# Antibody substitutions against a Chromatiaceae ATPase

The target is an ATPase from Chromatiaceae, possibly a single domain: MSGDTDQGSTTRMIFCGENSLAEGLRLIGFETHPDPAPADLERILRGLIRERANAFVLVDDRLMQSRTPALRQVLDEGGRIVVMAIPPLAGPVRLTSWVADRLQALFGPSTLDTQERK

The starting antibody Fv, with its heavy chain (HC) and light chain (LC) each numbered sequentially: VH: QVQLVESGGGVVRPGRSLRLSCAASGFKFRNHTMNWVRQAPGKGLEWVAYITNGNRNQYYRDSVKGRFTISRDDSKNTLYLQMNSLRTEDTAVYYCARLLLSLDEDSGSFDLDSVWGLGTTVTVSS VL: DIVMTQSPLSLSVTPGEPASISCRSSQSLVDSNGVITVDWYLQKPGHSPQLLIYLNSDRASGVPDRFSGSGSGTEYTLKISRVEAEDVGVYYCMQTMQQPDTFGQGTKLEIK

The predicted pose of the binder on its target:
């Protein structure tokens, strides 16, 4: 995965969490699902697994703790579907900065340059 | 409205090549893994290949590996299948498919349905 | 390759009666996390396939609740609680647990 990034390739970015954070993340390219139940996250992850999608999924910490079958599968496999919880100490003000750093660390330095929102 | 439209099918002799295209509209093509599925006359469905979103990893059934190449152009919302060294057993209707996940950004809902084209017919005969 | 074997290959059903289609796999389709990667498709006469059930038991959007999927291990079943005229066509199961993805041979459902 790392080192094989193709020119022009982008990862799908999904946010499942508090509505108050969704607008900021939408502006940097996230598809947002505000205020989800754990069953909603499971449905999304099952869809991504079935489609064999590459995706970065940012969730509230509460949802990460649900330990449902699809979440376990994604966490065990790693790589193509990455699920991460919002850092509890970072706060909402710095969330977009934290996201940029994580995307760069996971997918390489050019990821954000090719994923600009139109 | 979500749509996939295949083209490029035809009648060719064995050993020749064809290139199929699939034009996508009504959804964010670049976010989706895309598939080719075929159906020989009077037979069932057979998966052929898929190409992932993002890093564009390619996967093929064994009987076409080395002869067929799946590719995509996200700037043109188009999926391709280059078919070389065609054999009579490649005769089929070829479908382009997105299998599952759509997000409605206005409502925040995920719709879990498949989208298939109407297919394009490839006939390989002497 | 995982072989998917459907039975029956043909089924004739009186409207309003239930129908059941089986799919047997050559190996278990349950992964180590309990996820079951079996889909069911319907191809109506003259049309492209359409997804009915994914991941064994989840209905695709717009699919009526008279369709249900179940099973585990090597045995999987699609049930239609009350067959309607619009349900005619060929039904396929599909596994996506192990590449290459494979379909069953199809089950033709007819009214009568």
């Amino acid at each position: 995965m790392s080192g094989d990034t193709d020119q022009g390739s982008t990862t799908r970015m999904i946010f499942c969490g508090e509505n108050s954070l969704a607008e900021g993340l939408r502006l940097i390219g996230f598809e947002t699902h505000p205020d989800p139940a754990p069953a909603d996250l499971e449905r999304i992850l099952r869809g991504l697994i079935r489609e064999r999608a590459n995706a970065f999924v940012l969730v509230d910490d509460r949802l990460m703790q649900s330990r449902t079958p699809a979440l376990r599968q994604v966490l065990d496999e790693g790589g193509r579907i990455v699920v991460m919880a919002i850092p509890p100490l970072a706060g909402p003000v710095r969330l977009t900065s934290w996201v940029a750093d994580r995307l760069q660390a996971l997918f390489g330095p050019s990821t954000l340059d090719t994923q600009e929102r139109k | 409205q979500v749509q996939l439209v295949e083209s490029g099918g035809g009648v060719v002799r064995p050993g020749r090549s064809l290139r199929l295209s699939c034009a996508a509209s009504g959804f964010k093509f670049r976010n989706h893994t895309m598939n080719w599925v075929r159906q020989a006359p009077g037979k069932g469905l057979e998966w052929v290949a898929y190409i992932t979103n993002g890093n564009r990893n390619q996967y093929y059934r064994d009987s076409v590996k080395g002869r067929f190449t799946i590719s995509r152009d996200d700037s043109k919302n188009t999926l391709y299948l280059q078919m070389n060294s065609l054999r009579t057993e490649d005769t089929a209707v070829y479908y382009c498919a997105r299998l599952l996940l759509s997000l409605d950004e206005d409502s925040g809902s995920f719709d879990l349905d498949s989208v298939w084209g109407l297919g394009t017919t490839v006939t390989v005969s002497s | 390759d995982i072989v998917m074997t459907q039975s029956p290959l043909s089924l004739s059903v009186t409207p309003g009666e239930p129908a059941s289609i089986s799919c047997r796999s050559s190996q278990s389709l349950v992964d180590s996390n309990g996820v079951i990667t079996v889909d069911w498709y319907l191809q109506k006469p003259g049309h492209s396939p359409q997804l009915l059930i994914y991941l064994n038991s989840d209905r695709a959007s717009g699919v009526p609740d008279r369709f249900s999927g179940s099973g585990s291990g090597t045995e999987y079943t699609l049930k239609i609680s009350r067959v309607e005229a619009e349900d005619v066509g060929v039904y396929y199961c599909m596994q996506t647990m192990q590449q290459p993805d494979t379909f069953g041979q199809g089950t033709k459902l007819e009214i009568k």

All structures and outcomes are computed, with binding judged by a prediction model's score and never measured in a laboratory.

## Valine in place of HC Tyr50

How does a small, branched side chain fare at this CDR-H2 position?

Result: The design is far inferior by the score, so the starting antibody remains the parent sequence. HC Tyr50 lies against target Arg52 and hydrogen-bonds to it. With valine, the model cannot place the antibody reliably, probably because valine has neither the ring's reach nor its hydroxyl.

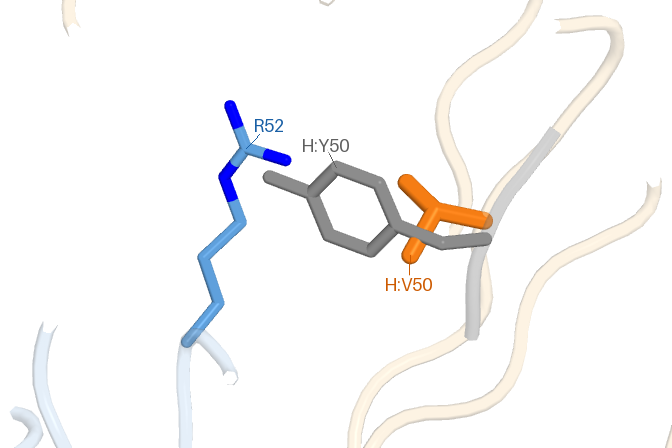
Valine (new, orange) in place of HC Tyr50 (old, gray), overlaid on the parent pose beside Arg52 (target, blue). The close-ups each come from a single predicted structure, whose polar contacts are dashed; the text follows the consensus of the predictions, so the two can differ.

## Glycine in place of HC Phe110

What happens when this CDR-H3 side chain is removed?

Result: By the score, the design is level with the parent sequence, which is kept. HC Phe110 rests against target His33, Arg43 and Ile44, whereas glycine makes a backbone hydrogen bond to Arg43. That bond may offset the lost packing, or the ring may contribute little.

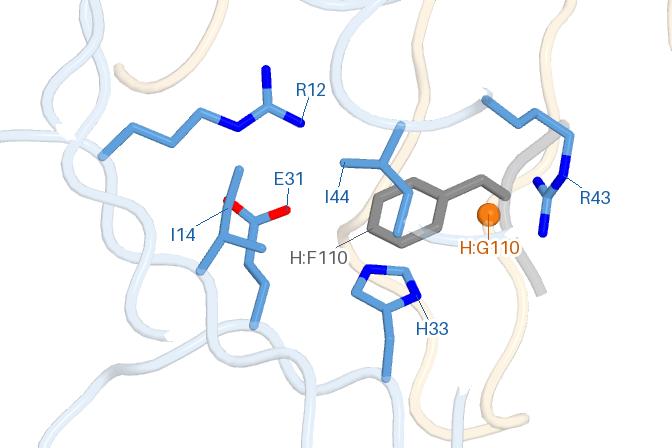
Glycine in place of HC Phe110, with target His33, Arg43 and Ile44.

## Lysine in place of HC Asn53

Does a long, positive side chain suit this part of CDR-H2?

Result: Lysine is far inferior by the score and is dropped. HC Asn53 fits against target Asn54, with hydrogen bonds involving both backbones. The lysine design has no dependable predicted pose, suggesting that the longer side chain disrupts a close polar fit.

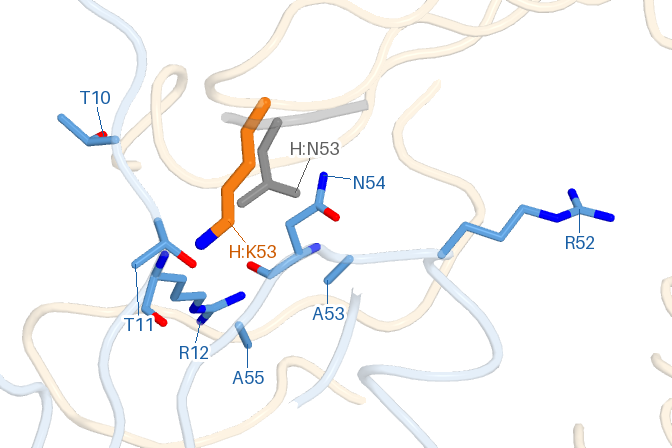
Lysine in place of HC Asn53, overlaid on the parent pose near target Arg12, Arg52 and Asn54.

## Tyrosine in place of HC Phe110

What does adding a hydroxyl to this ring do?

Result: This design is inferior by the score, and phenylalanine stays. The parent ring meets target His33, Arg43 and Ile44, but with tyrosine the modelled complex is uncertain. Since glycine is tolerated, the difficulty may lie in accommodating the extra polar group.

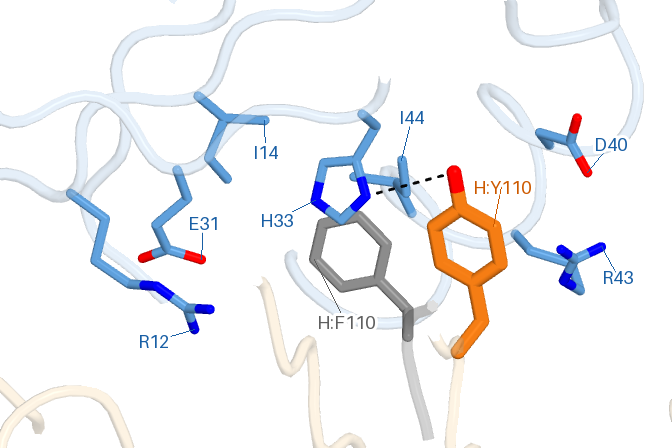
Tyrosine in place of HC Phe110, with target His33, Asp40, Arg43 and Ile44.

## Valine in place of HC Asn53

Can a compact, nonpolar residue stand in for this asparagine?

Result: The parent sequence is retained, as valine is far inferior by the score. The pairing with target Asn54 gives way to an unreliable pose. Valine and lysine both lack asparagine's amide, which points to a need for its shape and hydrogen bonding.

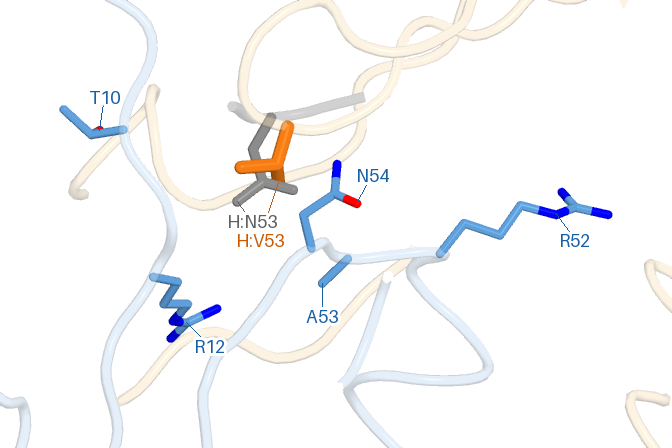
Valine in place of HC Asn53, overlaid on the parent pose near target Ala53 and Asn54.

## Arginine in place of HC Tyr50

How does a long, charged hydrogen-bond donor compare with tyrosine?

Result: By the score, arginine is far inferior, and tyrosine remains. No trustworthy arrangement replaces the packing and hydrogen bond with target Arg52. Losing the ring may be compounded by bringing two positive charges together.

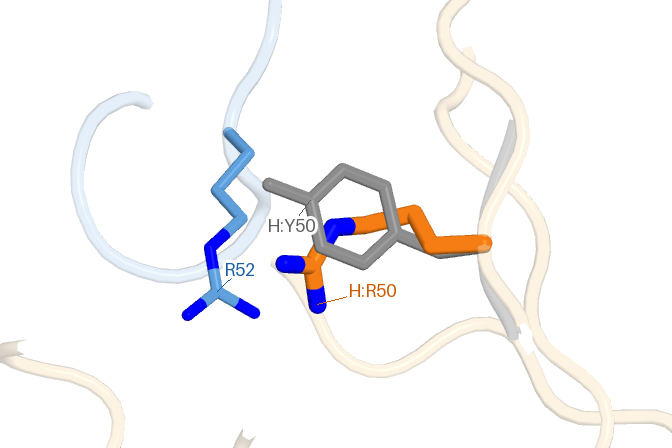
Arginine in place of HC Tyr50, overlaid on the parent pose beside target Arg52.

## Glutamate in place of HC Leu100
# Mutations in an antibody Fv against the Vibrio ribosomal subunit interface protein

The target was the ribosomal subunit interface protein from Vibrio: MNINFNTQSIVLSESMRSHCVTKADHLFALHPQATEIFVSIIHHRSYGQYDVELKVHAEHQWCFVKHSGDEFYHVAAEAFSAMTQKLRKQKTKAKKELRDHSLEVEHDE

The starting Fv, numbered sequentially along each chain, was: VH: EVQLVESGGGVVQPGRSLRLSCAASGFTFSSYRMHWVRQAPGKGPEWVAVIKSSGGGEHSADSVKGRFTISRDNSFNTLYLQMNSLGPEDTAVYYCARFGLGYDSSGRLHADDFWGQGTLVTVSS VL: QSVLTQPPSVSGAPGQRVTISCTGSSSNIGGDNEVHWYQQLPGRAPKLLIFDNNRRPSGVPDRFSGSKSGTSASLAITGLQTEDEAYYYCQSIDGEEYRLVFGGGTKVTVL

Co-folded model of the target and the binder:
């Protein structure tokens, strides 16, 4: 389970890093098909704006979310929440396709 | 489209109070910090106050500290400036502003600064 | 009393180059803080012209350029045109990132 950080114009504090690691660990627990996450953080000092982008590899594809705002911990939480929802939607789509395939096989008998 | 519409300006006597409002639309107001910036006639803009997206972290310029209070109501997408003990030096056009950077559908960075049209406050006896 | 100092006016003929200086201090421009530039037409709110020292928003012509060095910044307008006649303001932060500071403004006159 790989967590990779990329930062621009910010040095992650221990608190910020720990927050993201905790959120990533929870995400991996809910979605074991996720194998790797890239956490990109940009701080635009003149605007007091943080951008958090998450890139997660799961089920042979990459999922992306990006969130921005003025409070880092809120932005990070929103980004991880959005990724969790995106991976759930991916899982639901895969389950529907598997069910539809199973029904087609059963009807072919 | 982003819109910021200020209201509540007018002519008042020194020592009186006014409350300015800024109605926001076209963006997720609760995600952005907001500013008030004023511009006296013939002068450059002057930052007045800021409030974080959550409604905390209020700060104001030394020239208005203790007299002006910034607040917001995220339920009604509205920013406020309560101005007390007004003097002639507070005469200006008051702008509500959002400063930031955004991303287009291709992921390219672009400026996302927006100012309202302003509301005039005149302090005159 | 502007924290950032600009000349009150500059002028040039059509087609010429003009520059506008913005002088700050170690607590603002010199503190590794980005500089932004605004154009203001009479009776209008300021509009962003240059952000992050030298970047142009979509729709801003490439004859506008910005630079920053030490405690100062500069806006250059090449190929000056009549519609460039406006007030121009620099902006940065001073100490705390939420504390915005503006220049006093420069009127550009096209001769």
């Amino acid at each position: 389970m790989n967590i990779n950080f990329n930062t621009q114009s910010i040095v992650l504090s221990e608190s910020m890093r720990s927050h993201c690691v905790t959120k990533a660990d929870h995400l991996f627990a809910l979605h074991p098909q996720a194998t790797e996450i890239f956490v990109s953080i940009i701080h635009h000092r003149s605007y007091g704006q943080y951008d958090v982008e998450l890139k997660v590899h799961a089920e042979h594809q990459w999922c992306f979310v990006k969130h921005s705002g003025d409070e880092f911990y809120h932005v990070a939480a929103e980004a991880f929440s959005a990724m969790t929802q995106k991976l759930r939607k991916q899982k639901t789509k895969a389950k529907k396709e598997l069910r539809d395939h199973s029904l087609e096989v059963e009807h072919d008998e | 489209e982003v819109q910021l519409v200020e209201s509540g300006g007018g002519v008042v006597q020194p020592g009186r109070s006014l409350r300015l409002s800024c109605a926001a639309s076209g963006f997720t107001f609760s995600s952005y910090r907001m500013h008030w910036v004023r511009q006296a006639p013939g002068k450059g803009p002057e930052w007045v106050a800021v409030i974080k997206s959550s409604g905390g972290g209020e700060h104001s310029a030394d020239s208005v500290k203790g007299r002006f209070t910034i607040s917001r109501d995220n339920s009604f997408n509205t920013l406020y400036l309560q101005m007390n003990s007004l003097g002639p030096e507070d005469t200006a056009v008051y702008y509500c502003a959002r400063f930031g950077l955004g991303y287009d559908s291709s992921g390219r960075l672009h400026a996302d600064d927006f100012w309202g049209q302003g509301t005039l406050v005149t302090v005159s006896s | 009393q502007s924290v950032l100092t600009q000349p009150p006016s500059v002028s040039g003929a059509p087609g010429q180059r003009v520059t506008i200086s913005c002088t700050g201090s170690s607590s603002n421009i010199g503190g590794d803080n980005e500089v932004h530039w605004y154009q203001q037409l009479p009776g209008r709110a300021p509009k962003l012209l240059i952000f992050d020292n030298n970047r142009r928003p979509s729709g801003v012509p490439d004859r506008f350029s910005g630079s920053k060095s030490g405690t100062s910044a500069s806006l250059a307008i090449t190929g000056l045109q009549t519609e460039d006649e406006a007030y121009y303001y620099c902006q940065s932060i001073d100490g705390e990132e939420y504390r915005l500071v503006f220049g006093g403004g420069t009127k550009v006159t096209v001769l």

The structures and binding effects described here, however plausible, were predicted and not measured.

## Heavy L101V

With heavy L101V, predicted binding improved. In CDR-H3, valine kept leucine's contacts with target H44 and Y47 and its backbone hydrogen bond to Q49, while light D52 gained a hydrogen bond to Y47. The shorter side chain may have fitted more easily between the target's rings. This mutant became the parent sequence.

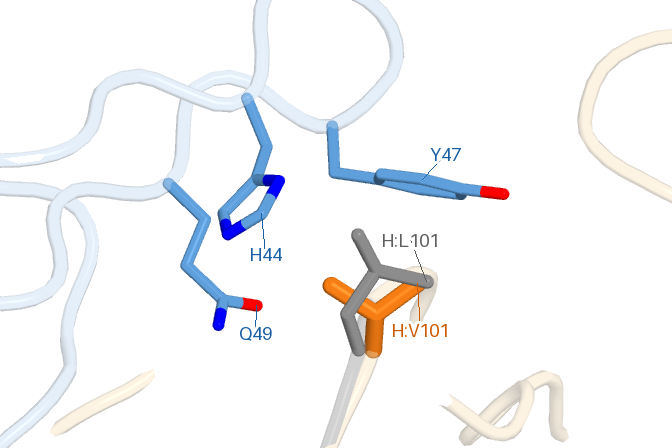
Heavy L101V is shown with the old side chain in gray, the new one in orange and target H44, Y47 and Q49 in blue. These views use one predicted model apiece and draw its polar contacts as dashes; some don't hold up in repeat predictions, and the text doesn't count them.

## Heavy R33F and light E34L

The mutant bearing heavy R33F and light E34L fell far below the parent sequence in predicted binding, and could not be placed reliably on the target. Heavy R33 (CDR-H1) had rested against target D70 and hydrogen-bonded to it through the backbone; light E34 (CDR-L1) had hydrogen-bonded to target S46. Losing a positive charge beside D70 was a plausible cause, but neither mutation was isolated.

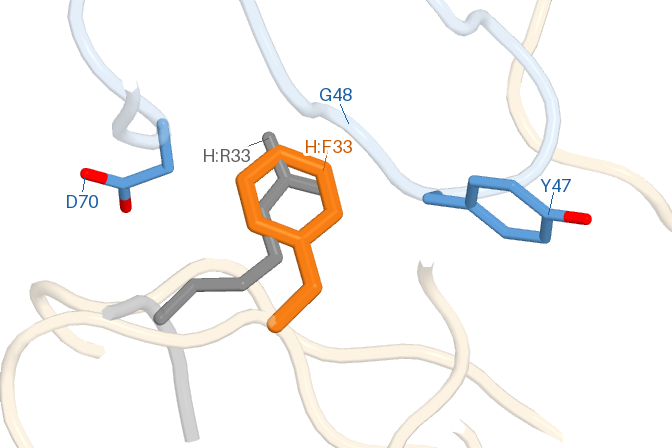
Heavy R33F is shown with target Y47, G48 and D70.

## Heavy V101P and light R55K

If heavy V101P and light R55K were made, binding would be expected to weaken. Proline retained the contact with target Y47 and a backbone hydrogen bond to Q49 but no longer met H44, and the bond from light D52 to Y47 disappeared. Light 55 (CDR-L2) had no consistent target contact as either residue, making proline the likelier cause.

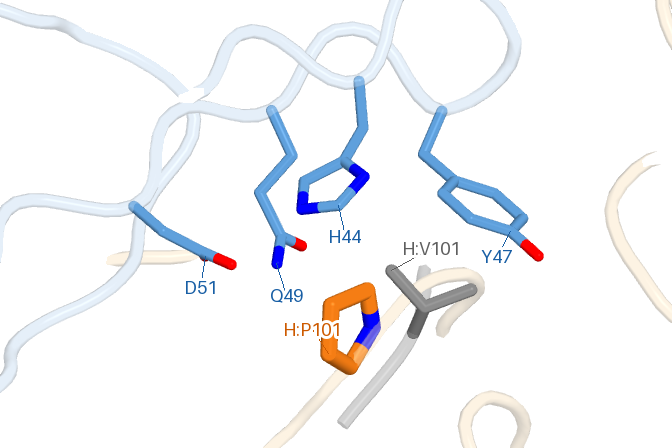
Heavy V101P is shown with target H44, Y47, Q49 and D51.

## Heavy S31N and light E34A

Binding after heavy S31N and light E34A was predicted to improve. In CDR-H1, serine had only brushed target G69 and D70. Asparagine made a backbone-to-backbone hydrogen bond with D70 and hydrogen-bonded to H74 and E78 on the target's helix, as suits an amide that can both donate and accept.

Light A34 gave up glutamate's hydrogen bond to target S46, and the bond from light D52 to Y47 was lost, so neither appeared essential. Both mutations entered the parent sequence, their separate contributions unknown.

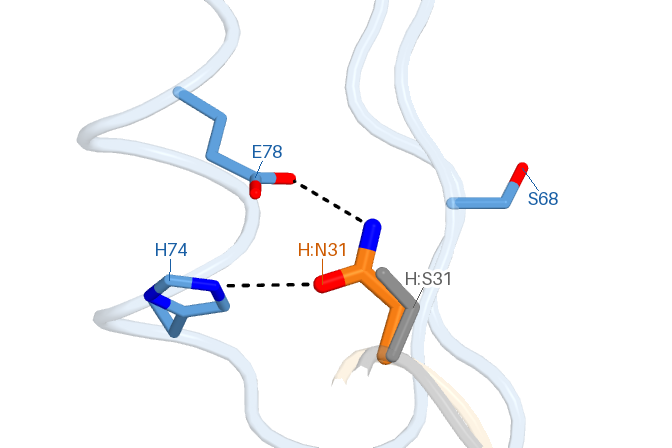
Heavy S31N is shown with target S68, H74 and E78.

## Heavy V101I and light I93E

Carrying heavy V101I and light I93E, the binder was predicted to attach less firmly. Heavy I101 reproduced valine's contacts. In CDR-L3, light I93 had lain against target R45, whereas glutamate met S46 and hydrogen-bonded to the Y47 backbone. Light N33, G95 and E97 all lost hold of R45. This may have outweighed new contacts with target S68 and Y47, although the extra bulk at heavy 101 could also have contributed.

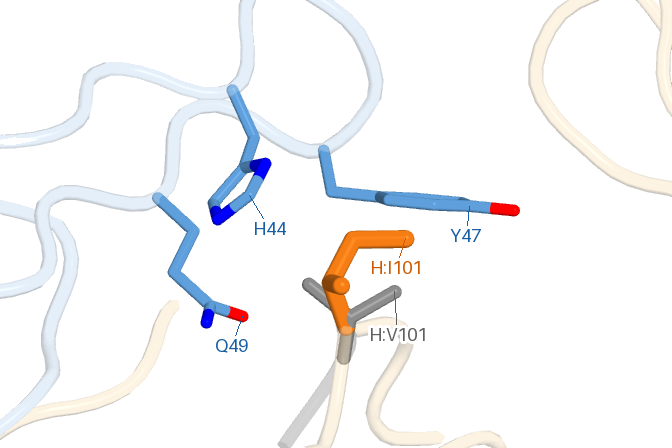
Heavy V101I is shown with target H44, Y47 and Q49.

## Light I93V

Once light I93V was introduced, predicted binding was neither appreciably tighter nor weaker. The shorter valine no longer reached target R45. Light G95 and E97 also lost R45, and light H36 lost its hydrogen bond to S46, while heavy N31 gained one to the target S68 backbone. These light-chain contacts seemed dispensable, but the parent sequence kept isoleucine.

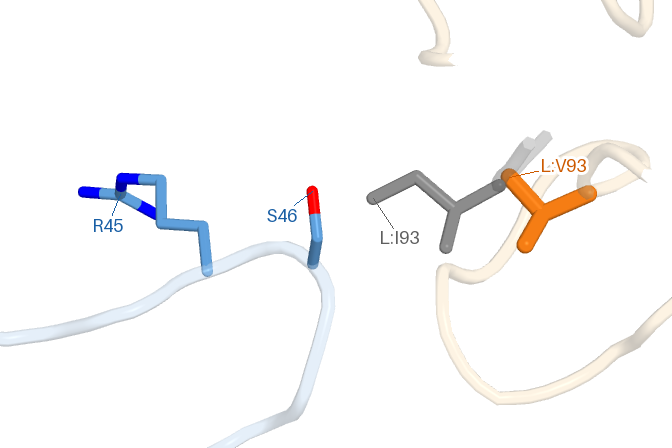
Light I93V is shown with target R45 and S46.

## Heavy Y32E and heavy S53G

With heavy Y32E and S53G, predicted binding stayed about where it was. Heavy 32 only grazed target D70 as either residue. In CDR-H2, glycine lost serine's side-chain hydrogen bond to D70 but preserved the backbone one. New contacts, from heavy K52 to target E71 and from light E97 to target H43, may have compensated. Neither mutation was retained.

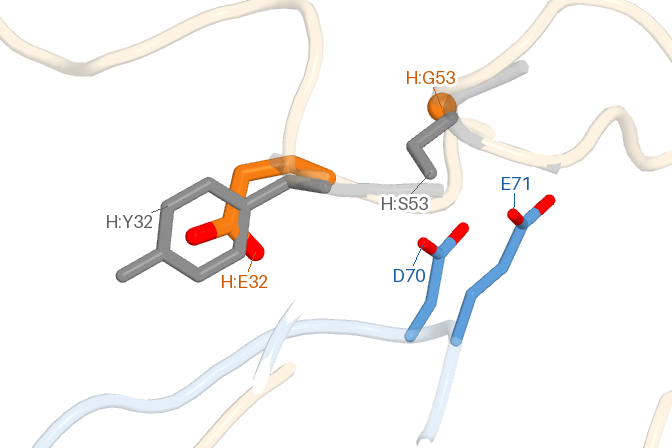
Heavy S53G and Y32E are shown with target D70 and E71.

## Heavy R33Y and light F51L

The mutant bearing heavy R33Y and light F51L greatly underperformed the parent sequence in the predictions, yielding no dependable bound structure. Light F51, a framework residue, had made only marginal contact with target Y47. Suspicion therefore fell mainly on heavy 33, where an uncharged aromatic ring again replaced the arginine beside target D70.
····················
Your reply should hold nothing but the lines above, from the one containing "How does a small, branched" to the one containing "Lysine in place of HC Asn53, overlaid", reproduced exactly minus the pictures.

THE ANSWER:
How does a small, branched side chain fare at this CDR-H2 position?

Result: The design is far inferior by the score, so the starting antibody remains the parent sequence. HC Tyr50 lies against target Arg52 and hydrogen-bonds to it. With valine, the model cannot place the antibody reliably, probably because valine has neither the ring's reach nor its hydroxyl.

Valine (new, orange) in place of HC Tyr50 (old, gray), overlaid on the parent pose beside Arg52 (target, blue). The close-ups each come from a single predicted structure, whose polar contacts are dashed; the text follows the consensus of the predictions, so the two can differ.

## Glycine in place of HC Phe110

What happens when this CDR-H3 side chain is removed?

Result: By the score, the design is level with the parent sequence, which is kept. HC Phe110 rests against target His33, Arg43 and Ile44, whereas glycine makes a backbone hydrogen bond to Arg43. That bond may offset the lost packing, or the ring may contribute little.

Glycine in place of HC Phe110, with target His33, Arg43 and Ile44.

## Lysine in place of HC Asn53

Does a long, positive side chain suit this part of CDR-H2?

Result: Lysine is far inferior by the score and is dropped. HC Asn53 fits against target Asn54, with hydrogen bonds involving both backbones. The lysine design has no dependable predicted pose, suggesting that the longer side chain disrupts a close polar fit.

Lysine in place of HC Asn53, overlaid on the parent pose near target Arg12, Arg52 and Asn54.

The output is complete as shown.